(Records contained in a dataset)
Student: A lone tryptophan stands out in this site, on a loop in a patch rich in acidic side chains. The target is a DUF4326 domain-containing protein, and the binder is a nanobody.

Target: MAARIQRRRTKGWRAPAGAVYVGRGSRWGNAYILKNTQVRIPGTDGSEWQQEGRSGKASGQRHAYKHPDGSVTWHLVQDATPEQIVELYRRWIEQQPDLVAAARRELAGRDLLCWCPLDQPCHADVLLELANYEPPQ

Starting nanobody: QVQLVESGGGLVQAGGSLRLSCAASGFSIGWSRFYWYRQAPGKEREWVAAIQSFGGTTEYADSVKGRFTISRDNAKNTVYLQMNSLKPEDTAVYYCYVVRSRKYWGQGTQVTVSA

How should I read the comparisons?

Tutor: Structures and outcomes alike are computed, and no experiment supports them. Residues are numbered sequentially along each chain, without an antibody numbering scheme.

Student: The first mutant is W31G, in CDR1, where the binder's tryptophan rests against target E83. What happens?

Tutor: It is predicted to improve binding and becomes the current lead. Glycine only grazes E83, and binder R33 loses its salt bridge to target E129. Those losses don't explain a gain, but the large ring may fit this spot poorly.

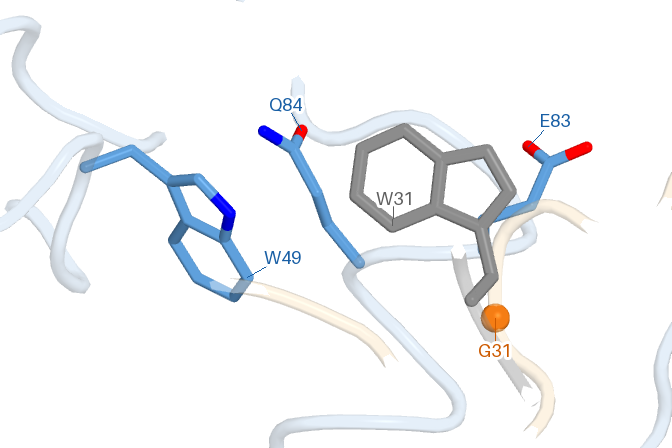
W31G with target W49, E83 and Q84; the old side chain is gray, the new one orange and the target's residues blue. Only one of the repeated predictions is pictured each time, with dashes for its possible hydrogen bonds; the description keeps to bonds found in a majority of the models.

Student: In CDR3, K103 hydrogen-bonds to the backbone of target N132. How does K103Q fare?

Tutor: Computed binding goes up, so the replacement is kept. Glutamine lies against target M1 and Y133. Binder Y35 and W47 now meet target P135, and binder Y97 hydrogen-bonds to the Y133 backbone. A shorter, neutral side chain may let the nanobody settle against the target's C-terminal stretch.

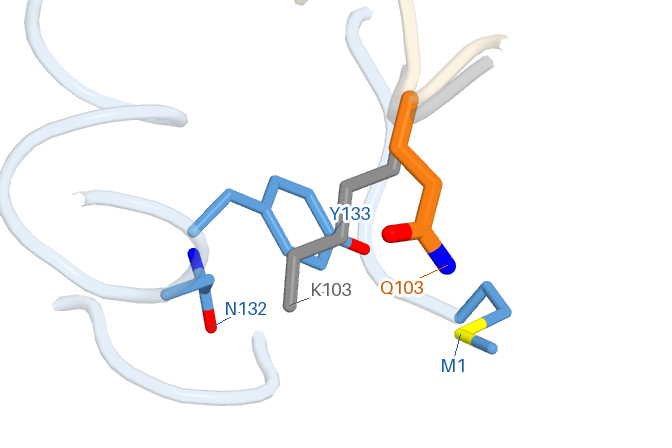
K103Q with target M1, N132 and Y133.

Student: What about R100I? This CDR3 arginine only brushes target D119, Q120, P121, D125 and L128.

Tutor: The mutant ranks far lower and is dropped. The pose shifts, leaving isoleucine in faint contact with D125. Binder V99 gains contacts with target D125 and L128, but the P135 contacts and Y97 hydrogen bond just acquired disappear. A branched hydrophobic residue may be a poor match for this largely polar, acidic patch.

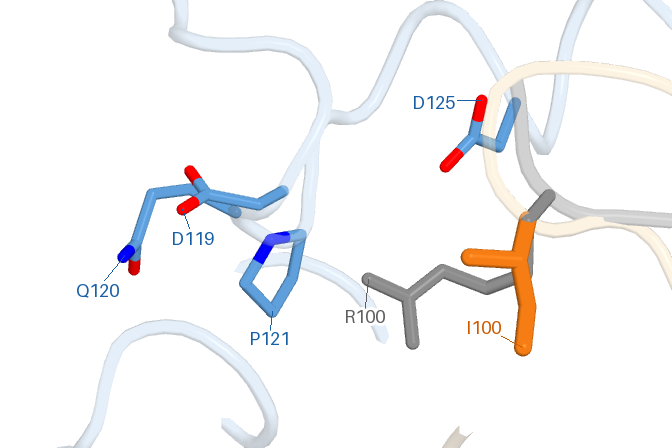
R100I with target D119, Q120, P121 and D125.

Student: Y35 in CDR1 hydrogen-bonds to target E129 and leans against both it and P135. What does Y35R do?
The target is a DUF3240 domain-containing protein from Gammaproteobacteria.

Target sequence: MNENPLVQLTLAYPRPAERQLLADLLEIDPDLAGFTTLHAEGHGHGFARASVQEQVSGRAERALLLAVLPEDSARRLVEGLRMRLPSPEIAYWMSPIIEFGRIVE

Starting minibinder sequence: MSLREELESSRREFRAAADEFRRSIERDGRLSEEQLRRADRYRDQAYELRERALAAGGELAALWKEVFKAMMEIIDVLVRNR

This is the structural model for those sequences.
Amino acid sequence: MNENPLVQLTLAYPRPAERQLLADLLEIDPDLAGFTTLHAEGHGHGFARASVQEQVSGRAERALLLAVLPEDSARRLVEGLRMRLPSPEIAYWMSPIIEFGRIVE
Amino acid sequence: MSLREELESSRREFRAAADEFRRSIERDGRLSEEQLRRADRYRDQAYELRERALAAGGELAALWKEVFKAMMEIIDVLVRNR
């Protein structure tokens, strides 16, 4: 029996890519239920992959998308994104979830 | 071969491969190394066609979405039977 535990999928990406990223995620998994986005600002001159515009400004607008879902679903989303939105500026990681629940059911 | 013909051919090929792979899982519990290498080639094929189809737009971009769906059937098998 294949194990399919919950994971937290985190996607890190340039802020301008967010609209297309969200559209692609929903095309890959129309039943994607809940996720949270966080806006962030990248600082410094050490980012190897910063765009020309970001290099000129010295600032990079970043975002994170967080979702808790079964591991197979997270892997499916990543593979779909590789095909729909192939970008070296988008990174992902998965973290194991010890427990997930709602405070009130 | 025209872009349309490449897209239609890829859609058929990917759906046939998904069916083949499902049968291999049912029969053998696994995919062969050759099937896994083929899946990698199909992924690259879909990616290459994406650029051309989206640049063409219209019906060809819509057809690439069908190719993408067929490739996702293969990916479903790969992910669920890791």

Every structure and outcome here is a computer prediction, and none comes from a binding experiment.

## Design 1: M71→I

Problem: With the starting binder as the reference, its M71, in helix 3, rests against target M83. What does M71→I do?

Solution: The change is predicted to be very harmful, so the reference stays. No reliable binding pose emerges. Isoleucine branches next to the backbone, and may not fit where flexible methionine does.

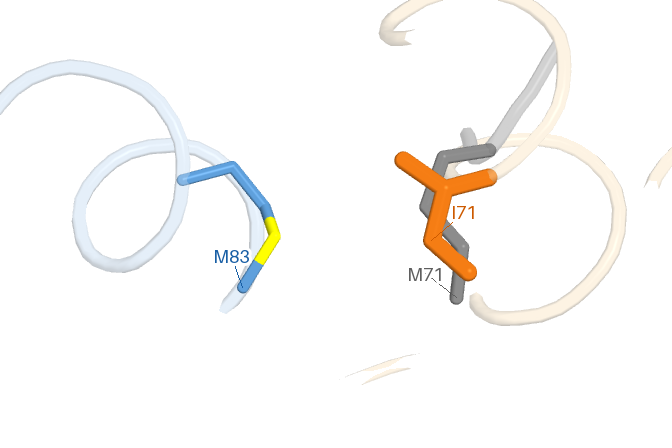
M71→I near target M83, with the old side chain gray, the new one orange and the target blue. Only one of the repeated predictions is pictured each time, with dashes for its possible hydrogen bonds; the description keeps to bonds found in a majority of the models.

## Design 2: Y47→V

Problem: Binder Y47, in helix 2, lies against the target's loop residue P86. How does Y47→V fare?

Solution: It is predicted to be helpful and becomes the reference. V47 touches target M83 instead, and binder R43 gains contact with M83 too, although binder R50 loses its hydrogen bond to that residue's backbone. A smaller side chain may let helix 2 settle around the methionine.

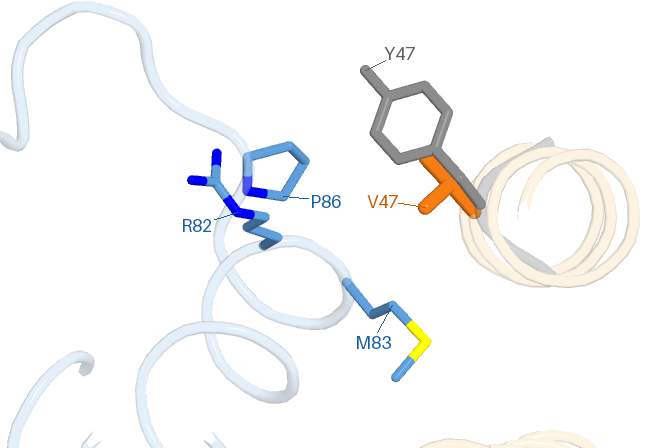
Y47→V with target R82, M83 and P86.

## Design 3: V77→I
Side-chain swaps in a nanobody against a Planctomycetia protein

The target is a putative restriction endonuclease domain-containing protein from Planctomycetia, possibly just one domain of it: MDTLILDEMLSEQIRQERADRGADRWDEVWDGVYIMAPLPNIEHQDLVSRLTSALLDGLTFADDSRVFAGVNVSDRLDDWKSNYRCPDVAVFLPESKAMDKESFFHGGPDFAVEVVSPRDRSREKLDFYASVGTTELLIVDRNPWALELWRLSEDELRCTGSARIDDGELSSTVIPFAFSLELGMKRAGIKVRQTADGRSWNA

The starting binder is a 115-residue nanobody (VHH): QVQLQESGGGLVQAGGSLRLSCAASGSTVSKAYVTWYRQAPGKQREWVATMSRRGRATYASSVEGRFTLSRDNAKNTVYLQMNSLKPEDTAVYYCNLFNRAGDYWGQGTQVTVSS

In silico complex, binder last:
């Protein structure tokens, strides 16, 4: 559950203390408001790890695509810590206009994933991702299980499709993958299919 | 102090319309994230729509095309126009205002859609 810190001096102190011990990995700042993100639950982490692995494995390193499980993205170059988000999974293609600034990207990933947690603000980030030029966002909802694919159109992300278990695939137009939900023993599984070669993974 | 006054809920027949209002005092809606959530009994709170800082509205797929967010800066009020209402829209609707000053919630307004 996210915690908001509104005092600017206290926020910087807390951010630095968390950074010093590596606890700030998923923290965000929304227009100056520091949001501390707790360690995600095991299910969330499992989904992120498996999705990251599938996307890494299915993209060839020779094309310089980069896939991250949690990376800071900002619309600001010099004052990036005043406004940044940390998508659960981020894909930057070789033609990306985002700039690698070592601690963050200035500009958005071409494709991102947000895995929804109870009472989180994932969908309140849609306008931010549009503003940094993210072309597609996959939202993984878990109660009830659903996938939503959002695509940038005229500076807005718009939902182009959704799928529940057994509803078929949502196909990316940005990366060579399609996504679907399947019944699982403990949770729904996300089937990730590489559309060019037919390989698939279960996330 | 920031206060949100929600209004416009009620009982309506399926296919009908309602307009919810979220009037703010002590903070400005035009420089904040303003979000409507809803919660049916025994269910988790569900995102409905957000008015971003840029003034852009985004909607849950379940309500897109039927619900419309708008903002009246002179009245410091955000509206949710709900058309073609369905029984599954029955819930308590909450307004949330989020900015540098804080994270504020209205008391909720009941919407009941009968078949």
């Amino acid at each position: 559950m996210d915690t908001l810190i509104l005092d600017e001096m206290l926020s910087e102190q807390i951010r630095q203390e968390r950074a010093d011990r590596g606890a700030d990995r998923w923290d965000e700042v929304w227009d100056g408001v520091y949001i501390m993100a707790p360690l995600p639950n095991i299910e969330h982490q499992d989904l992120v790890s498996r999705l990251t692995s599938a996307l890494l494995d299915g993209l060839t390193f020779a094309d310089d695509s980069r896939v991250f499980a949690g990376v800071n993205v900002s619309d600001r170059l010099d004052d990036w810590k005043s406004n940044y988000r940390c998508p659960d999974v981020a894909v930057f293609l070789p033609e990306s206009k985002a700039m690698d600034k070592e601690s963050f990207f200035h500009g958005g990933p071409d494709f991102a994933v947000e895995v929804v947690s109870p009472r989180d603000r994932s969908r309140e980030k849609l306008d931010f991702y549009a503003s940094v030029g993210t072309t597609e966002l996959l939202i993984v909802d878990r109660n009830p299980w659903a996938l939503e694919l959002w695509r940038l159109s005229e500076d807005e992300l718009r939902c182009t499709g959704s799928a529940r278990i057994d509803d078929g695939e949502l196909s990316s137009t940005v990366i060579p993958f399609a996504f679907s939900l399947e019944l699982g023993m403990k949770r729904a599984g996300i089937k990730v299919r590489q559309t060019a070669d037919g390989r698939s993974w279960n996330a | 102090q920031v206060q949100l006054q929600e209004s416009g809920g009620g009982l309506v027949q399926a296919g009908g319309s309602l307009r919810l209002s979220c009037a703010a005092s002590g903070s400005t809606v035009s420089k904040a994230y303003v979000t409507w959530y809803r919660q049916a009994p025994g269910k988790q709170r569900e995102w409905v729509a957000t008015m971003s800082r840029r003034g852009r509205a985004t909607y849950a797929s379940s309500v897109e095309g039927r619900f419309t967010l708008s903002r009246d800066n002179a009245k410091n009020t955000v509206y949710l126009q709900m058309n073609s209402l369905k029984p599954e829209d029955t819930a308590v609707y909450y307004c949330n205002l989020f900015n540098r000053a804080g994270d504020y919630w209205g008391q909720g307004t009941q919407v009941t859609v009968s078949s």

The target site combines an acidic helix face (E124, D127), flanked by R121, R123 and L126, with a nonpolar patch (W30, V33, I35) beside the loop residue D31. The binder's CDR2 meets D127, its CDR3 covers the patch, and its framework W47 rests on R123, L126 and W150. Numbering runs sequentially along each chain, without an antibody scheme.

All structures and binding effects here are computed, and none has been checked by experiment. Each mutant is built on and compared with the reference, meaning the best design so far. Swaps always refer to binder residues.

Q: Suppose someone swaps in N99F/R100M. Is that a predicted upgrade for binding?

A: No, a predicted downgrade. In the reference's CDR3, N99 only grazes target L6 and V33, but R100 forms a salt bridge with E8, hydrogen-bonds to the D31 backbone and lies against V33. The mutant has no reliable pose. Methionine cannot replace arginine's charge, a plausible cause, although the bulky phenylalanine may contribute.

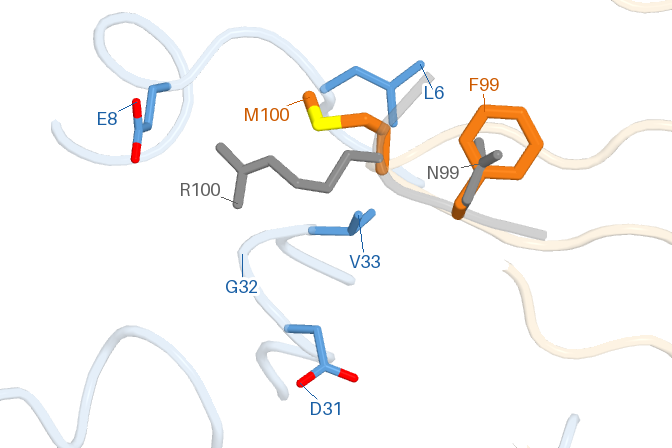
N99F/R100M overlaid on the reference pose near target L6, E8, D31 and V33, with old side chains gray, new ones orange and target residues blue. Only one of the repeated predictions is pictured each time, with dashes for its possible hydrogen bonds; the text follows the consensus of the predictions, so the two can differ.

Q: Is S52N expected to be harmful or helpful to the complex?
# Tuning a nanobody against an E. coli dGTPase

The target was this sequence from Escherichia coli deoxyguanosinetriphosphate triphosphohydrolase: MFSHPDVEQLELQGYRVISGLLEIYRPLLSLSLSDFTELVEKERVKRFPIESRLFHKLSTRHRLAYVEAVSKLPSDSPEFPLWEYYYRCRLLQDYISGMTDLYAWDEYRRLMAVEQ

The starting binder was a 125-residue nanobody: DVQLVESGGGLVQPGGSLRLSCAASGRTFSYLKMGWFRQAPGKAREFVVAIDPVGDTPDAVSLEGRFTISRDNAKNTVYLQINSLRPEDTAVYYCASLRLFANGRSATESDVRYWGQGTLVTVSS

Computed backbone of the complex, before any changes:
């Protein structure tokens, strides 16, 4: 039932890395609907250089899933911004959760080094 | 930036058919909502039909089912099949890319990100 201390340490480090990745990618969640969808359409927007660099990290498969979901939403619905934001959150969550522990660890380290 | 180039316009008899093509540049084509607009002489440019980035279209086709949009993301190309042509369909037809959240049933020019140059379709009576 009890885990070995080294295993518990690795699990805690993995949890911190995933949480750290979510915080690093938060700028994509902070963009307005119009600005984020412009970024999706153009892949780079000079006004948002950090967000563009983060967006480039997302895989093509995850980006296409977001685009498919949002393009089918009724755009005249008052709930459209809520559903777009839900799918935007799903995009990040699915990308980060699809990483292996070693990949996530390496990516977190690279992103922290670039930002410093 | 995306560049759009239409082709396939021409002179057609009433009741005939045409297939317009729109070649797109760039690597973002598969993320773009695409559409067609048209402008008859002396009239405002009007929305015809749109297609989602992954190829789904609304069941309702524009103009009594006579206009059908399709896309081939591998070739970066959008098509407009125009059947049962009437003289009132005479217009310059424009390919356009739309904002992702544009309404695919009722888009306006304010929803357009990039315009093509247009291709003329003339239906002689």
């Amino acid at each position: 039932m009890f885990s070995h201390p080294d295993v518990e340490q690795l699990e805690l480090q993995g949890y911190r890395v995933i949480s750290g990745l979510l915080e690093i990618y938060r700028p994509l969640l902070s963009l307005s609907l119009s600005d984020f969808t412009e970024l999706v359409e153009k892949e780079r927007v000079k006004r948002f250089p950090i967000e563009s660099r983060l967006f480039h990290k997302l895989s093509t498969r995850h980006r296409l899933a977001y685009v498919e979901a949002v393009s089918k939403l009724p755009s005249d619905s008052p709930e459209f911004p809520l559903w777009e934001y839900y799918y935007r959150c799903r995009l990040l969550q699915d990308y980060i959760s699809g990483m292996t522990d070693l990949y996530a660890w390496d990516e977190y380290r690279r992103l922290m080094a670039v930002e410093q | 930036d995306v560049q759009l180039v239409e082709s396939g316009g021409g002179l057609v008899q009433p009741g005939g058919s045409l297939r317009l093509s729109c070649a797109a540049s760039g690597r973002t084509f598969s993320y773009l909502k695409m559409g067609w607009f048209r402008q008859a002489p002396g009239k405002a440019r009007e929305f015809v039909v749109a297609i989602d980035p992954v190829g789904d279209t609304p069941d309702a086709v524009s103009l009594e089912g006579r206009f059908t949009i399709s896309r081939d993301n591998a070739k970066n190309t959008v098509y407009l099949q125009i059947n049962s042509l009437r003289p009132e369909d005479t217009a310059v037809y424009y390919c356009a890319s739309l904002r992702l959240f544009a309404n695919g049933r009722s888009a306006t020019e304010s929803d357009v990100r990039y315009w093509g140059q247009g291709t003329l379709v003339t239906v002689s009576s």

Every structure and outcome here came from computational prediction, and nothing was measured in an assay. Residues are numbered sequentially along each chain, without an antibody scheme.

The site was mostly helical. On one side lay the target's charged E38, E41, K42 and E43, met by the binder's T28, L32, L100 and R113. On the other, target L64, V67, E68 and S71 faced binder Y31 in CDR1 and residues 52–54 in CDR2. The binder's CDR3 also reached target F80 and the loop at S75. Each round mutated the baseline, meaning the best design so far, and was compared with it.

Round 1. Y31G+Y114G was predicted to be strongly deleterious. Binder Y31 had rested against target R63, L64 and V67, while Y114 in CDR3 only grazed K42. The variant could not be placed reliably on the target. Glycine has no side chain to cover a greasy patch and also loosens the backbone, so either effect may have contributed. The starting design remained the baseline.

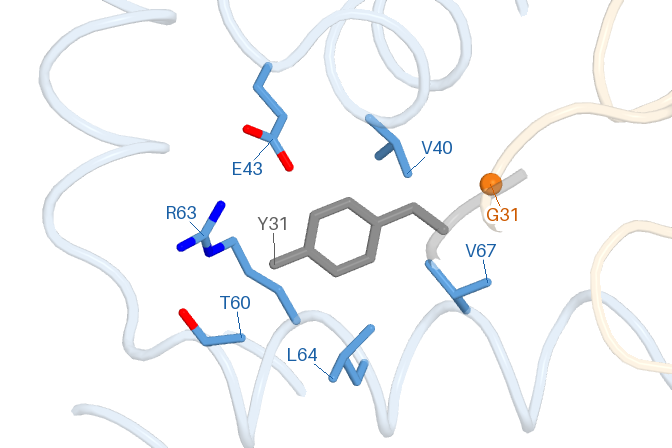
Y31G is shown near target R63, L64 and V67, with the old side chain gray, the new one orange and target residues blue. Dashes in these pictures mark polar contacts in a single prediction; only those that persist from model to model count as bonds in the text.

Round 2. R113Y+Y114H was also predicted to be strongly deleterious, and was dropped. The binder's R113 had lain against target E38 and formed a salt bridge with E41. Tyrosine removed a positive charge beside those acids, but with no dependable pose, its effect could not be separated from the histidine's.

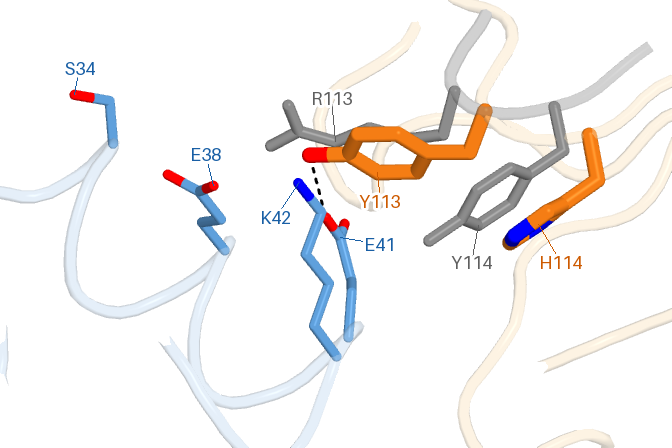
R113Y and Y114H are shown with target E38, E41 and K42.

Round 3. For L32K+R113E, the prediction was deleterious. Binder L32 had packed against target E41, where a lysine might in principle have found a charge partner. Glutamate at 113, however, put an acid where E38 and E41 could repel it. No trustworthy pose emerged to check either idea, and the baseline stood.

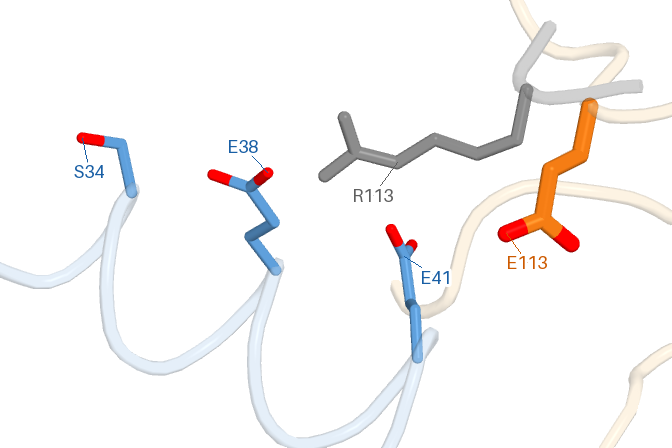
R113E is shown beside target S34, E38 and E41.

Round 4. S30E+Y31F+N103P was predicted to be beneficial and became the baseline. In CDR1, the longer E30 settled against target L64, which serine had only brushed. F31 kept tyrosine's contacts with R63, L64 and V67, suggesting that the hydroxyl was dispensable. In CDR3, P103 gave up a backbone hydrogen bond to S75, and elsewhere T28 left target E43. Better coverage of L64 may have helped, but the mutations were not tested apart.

**ASSIGNMENT**
Of all the entries above, repeat only the lines from the line that has "Student: The first" to the line that has "Tutor: It is", both lines included, exactly.

**EXERCISE RESULT**
Student: The first mutant is W31G, in CDR1, where the binder's tryptophan rests against target E83. What happens?

Tutor: It is predicted to improve binding and becomes the current lead. Glycine only grazes E83, and binder R33 loses its salt bridge to target E129. Those losses don't explain a gain, but the large ring may fit this spot poorly.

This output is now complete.